### What the exercise asks
From the line containing "The target was" down to the line containing "Computed backbone of" in the records below, reproduce every line exactly, ends included, and omit all others.

□ □ □ □ □ □ □

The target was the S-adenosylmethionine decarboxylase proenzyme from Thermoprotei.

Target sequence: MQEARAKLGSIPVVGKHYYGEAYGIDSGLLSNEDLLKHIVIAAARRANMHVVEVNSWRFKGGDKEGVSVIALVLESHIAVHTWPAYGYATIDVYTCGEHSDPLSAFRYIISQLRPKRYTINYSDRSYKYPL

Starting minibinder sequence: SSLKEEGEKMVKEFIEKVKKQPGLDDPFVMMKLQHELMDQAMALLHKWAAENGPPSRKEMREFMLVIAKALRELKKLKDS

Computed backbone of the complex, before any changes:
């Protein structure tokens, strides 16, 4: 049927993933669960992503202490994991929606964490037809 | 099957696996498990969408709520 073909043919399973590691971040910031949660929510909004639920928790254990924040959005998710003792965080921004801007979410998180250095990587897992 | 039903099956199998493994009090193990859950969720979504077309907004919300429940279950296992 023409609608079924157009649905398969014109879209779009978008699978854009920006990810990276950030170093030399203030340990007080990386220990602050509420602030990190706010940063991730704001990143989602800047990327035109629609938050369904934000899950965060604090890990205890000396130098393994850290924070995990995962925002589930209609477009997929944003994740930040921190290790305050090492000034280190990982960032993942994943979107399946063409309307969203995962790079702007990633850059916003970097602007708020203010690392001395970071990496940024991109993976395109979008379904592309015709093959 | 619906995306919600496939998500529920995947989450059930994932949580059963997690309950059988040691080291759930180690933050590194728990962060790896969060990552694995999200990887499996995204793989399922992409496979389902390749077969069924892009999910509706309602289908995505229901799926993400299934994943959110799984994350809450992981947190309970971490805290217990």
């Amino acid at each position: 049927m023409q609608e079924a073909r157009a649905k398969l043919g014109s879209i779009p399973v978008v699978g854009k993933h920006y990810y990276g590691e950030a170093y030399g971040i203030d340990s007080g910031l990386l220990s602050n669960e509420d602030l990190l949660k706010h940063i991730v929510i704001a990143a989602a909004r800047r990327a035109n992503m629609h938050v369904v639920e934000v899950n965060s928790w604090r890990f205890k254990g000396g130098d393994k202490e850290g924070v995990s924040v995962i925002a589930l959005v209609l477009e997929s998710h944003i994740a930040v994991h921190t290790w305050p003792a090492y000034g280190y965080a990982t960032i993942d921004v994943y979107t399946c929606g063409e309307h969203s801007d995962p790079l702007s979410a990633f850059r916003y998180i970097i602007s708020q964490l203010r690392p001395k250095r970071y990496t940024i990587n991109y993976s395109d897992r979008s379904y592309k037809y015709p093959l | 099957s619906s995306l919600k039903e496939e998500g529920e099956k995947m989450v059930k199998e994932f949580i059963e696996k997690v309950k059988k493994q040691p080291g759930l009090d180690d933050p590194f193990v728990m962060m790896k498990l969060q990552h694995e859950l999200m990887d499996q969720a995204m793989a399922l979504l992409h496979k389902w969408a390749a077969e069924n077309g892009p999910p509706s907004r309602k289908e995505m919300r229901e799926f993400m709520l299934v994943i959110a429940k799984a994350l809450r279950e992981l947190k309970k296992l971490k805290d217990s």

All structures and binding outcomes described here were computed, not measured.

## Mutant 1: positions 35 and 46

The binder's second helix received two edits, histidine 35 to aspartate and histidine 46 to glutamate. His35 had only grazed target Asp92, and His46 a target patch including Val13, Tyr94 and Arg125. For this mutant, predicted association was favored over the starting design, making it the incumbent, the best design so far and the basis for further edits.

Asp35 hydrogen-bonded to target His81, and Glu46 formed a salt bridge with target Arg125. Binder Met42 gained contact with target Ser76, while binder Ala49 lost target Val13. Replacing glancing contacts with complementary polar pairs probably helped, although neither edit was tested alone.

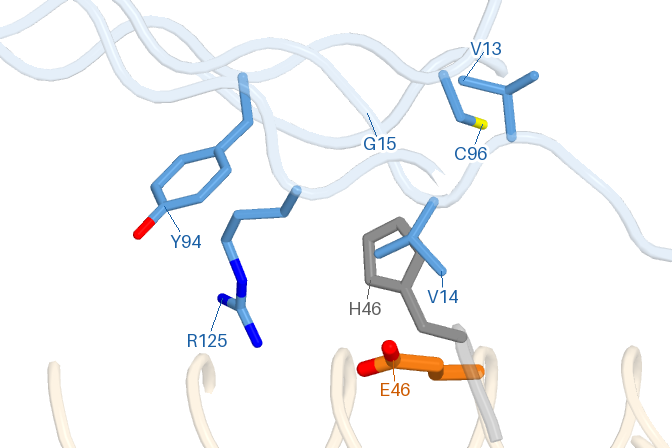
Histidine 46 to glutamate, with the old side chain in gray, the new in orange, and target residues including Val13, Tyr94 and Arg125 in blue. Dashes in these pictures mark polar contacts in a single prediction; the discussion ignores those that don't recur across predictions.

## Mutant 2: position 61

□ □ □ □ □ □ □

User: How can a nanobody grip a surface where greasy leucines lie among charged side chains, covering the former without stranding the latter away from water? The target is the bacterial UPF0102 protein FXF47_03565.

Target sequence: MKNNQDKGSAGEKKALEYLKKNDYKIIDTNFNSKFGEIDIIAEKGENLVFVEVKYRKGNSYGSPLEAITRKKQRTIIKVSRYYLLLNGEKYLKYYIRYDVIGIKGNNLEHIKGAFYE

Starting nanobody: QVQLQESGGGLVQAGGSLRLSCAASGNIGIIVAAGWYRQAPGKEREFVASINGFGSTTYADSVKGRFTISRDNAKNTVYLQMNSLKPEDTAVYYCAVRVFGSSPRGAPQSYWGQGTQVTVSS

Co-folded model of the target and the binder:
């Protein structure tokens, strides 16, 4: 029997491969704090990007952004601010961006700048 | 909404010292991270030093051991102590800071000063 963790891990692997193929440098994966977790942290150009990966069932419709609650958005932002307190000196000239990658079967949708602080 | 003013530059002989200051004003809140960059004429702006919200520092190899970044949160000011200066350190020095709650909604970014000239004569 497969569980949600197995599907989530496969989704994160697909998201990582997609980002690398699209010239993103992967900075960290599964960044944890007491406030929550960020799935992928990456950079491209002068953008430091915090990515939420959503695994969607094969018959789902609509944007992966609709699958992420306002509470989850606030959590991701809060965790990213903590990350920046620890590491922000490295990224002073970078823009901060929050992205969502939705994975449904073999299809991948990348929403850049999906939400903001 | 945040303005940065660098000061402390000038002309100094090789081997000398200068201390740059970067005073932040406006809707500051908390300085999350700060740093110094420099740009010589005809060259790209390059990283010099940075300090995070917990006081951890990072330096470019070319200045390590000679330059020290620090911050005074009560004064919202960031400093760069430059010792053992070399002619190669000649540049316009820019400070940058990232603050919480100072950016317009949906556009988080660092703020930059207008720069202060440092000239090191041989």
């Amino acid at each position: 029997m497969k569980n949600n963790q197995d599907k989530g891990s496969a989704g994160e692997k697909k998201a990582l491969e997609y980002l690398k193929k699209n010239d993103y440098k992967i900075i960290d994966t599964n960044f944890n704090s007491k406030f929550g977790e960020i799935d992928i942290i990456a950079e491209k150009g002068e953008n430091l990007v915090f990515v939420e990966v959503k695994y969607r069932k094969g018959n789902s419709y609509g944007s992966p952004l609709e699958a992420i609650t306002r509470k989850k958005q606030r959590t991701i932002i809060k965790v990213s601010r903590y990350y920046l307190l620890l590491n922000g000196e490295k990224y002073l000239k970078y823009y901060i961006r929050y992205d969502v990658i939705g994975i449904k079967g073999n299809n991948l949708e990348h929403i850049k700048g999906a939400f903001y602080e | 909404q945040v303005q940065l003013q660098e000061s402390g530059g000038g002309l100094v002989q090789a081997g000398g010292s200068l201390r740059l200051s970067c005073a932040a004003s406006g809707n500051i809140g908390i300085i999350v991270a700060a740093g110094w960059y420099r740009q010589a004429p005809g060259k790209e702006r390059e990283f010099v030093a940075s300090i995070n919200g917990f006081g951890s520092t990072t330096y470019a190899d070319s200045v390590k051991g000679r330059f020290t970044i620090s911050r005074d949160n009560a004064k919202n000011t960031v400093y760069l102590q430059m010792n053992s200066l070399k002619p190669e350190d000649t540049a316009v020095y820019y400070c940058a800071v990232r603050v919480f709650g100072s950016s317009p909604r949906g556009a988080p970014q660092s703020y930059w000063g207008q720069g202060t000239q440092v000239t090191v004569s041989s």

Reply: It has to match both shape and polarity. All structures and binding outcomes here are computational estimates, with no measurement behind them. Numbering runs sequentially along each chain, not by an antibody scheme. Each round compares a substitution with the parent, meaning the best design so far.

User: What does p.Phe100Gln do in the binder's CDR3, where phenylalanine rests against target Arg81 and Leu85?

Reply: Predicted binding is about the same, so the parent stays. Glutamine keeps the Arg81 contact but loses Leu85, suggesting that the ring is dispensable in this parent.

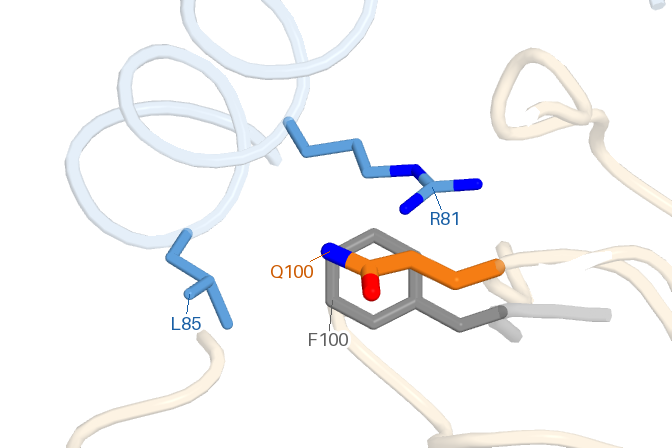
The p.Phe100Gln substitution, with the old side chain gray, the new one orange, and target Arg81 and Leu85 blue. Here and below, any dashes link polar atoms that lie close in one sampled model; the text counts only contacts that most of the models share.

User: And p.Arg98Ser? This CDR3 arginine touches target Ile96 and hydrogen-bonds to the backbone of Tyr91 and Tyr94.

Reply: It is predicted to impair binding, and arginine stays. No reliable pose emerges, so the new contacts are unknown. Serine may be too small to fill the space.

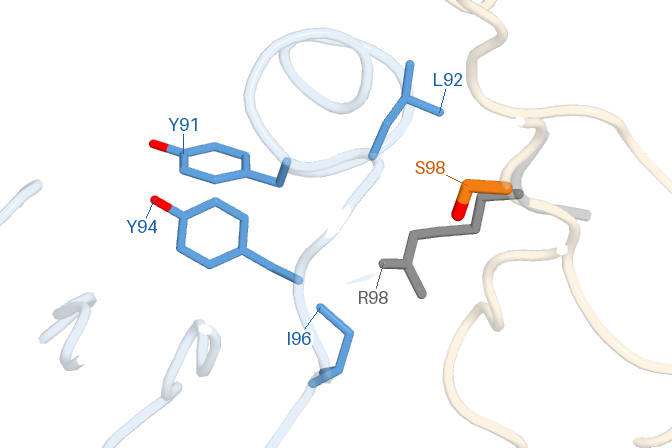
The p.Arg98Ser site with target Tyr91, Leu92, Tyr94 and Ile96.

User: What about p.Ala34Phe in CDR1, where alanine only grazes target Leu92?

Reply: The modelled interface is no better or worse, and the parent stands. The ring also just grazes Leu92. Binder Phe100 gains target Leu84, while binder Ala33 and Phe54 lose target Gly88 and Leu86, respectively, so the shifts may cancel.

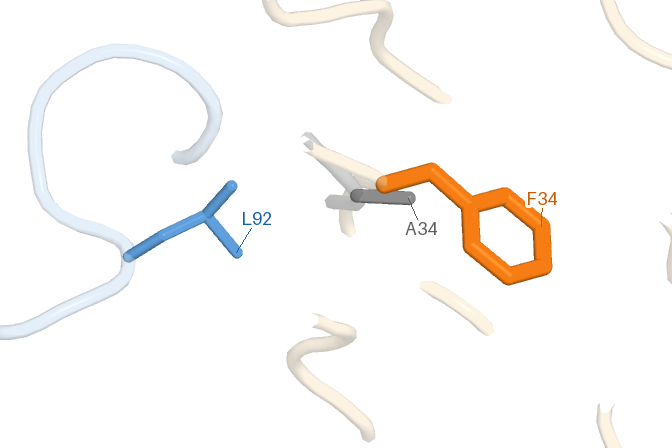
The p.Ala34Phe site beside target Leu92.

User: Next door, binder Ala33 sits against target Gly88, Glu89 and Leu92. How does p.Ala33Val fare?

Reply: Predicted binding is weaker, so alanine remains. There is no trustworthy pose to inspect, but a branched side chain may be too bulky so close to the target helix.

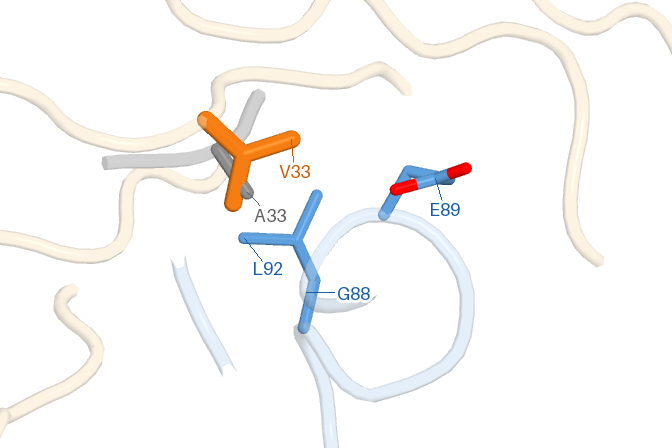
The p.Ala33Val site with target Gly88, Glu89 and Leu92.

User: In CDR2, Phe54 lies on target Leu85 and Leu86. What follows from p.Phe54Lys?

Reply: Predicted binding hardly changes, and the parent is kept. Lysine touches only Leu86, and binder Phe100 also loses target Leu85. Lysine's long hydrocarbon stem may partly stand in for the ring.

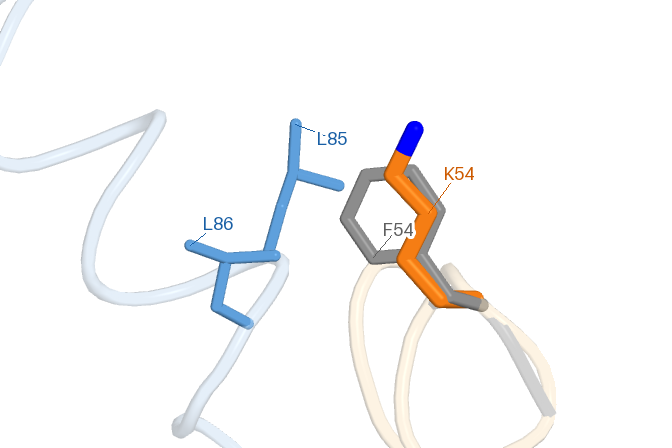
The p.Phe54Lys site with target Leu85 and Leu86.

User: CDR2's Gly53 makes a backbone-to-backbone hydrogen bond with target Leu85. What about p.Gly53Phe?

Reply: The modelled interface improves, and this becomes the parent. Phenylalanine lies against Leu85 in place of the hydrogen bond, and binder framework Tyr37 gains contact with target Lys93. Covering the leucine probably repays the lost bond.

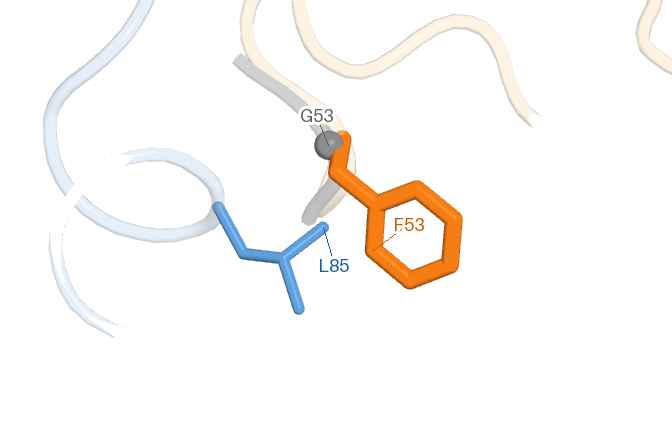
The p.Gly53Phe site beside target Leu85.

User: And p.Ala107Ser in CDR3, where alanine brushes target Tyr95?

□ □ □ □ □ □ □

### Task response
The target was the S-adenosylmethionine decarboxylase proenzyme from Thermoprotei.

Target sequence: MQEARAKLGSIPVVGKHYYGEAYGIDSGLLSNEDLLKHIVIAAARRANMHVVEVNSWRFKGGDKEGVSVIALVLESHIAVHTWPAYGYATIDVYTCGEHSDPLSAFRYIISQLRPKRYTINYSDRSYKYPL

Starting minibinder sequence: SSLKEEGEKMVKEFIEKVKKQPGLDDPFVMMKLQHELMDQAMALLHKWAAENGPPSRKEMREFMLVIAKALRELKKLKDS

Computed backbone of the complex, before any changes:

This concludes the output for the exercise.